* _AIM OF THE EXERCISE_
Reproduce all the data, character for character.

* _INPUT DATA_
★ ★ ★

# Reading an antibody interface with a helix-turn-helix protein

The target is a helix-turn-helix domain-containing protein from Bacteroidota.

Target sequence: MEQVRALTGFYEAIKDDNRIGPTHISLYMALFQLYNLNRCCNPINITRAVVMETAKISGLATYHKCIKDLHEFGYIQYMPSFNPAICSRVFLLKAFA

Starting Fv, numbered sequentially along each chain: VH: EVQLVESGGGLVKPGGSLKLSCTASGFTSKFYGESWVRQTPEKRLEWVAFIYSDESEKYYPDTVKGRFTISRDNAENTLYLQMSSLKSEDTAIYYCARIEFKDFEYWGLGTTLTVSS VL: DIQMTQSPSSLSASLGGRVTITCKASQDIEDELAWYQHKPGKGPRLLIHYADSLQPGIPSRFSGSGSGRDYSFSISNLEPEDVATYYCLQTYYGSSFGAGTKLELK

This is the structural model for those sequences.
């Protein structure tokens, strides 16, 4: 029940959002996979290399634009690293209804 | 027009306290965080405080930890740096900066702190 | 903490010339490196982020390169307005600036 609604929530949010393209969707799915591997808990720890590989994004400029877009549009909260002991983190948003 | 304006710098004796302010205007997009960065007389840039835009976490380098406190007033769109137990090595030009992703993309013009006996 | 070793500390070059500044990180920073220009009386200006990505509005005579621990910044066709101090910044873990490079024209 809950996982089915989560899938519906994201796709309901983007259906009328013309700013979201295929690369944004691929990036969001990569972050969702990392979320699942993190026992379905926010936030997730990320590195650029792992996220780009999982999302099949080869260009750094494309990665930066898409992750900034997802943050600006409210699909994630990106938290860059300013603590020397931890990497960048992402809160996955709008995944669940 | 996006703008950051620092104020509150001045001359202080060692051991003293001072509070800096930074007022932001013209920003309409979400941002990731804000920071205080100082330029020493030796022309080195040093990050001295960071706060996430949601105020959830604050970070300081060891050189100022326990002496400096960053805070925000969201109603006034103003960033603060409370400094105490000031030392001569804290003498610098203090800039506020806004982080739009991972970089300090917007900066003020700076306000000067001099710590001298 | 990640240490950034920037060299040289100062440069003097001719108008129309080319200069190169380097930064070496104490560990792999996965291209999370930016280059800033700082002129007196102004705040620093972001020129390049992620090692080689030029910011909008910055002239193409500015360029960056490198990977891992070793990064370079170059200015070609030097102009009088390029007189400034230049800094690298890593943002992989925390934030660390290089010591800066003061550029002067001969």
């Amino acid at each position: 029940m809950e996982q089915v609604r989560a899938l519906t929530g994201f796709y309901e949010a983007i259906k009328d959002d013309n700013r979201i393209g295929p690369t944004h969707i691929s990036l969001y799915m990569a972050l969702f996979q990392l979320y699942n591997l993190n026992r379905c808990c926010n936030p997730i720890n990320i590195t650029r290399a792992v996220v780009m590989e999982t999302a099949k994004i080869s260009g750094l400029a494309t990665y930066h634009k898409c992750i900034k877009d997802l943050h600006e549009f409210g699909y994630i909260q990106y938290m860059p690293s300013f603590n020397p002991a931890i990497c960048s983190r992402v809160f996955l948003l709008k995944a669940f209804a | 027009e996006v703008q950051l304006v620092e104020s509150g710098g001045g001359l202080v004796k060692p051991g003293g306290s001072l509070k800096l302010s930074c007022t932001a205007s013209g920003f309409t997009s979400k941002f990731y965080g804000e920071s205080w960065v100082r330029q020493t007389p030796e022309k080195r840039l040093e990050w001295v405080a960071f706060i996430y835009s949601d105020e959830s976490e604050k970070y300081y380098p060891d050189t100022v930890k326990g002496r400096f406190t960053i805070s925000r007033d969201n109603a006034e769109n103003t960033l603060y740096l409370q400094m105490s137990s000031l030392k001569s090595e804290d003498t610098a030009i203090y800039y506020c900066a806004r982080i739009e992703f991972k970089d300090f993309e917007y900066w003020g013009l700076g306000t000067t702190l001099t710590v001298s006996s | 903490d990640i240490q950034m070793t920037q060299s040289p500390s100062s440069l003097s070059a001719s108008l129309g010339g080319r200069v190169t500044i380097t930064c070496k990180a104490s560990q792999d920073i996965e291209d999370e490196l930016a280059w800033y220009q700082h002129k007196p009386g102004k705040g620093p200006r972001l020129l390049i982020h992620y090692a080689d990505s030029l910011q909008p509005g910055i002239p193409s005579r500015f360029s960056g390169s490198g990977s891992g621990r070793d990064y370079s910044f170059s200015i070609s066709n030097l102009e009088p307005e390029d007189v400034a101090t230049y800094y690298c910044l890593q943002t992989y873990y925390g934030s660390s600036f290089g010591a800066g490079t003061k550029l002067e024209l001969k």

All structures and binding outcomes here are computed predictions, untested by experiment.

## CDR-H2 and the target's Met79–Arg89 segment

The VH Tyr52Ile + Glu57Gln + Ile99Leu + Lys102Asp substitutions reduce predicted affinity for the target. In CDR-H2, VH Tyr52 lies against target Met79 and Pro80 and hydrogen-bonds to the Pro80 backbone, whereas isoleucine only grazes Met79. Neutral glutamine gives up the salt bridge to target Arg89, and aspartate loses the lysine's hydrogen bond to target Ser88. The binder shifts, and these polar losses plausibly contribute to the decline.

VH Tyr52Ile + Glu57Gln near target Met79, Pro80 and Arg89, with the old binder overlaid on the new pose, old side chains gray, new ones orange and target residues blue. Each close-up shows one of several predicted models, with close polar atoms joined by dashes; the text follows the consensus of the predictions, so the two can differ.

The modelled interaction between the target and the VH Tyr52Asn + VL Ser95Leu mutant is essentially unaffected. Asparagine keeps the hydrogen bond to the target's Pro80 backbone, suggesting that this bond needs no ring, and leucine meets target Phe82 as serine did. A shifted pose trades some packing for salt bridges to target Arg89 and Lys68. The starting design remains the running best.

★ ★ ★

* _SOLUTION TO THE PROBLEM_
# Reading an antibody interface with a helix-turn-helix protein

The target is a helix-turn-helix domain-containing protein from Bacteroidota.

Target sequence: MEQVRALTGFYEAIKDDNRIGPTHISLYMALFQLYNLNRCCNPINITRAVVMETAKISGLATYHKCIKDLHEFGYIQYMPSFNPAICSRVFLLKAFA

Starting Fv, numbered sequentially along each chain: VH: EVQLVESGGGLVKPGGSLKLSCTASGFTSKFYGESWVRQTPEKRLEWVAFIYSDESEKYYPDTVKGRFTISRDNAENTLYLQMSSLKSEDTAIYYCARIEFKDFEYWGLGTTLTVSS VL: DIQMTQSPSSLSASLGGRVTITCKASQDIEDELAWYQHKPGKGPRLLIHYADSLQPGIPSRFSGSGSGRDYSFSISNLEPEDVATYYCLQTYYGSSFGAGTKLELK

This is the structural model for those sequences.
């Protein structure tokens, strides 16, 4: 029940959002996979290399634009690293209804 | 027009306290965080405080930890740096900066702190 | 903490010339490196982020390169307005600036 609604929530949010393209969707799915591997808990720890590989994004400029877009549009909260002991983190948003 | 304006710098004796302010205007997009960065007389840039835009976490380098406190007033769109137990090595030009992703993309013009006996 | 070793500390070059500044990180920073220009009386200006990505509005005579621990910044066709101090910044873990490079024209 809950996982089915989560899938519906994201796709309901983007259906009328013309700013979201295929690369944004691929990036969001990569972050969702990392979320699942993190026992379905926010936030997730990320590195650029792992996220780009999982999302099949080869260009750094494309990665930066898409992750900034997802943050600006409210699909994630990106938290860059300013603590020397931890990497960048992402809160996955709008995944669940 | 996006703008950051620092104020509150001045001359202080060692051991003293001072509070800096930074007022932001013209920003309409979400941002990731804000920071205080100082330029020493030796022309080195040093990050001295960071706060996430949601105020959830604050970070300081060891050189100022326990002496400096960053805070925000969201109603006034103003960033603060409370400094105490000031030392001569804290003498610098203090800039506020806004982080739009991972970089300090917007900066003020700076306000000067001099710590001298 | 990640240490950034920037060299040289100062440069003097001719108008129309080319200069190169380097930064070496104490560990792999996965291209999370930016280059800033700082002129007196102004705040620093972001020129390049992620090692080689030029910011909008910055002239193409500015360029960056490198990977891992070793990064370079170059200015070609030097102009009088390029007189400034230049800094690298890593943002992989925390934030660390290089010591800066003061550029002067001969």
């Amino acid at each position: 029940m809950e996982q089915v609604r989560a899938l519906t929530g994201f796709y309901e949010a983007i259906k009328d959002d013309n700013r979201i393209g295929p690369t944004h969707i691929s990036l969001y799915m990569a972050l969702f996979q990392l979320y699942n591997l993190n026992r379905c808990c926010n936030p997730i720890n990320i590195t650029r290399a792992v996220v780009m590989e999982t999302a099949k994004i080869s260009g750094l400029a494309t990665y930066h634009k898409c992750i900034k877009d997802l943050h600006e549009f409210g699909y994630i909260q990106y938290m860059p690293s300013f603590n020397p002991a931890i990497c960048s983190r992402v809160f996955l948003l709008k995944a669940f209804a | 027009e996006v703008q950051l304006v620092e104020s509150g710098g001045g001359l202080v004796k060692p051991g003293g306290s001072l509070k800096l302010s930074c007022t932001a205007s013209g920003f309409t997009s979400k941002f990731y965080g804000e920071s205080w960065v100082r330029q020493t007389p030796e022309k080195r840039l040093e990050w001295v405080a960071f706060i996430y835009s949601d105020e959830s976490e604050k970070y300081y380098p060891d050189t100022v930890k326990g002496r400096f406190t960053i805070s925000r007033d969201n109603a006034e769109n103003t960033l603060y740096l409370q400094m105490s137990s000031l030392k001569s090595e804290d003498t610098a030009i203090y800039y506020c900066a806004r982080i739009e992703f991972k970089d300090f993309e917007y900066w003020g013009l700076g306000t000067t702190l001099t710590v001298s006996s | 903490d990640i240490q950034m070793t920037q060299s040289p500390s100062s440069l003097s070059a001719s108008l129309g010339g080319r200069v190169t500044i380097t930064c070496k990180a104490s560990q792999d920073i996965e291209d999370e490196l930016a280059w800033y220009q700082h002129k007196p009386g102004k705040g620093p200006r972001l020129l390049i982020h992620y090692a080689d990505s030029l910011q909008p509005g910055i002239p193409s005579r500015f360029s960056g390169s490198g990977s891992g621990r070793d990064y370079s910044f170059s200015i070609s066709n030097l102009e009088p307005e390029d007189v400034a101090t230049y800094y690298c910044l890593q943002t992989y873990y925390g934030s660390s600036f290089g010591a800066g490079t003061k550029l002067e024209l001969k």

All structures and binding outcomes here are computed predictions, untested by experiment.

## CDR-H2 and the target's Met79–Arg89 segment

The VH Tyr52Ile + Glu57Gln + Ile99Leu + Lys102Asp substitutions reduce predicted affinity for the target. In CDR-H2, VH Tyr52 lies against target Met79 and Pro80 and hydrogen-bonds to the Pro80 backbone, whereas isoleucine only grazes Met79. Neutral glutamine gives up the salt bridge to target Arg89, and aspartate loses the lysine's hydrogen bond to target Ser88. The binder shifts, and these polar losses plausibly contribute to the decline.

VH Tyr52Ile + Glu57Gln near target Met79, Pro80 and Arg89, with the old binder overlaid on the new pose, old side chains gray, new ones orange and target residues blue. Each close-up shows one of several predicted models, with close polar atoms joined by dashes; the text follows the consensus of the predictions, so the two can differ.

The modelled interaction between the target and the VH Tyr52Asn + VL Ser95Leu mutant is essentially unaffected. Asparagine keeps the hydrogen bond to the target's Pro80 backbone, suggesting that this bond needs no ring, and leucine meets target Phe82 as serine did. A shifted pose trades some packing for salt bridges to target Arg89 and Lys68. The starting design remains the running best.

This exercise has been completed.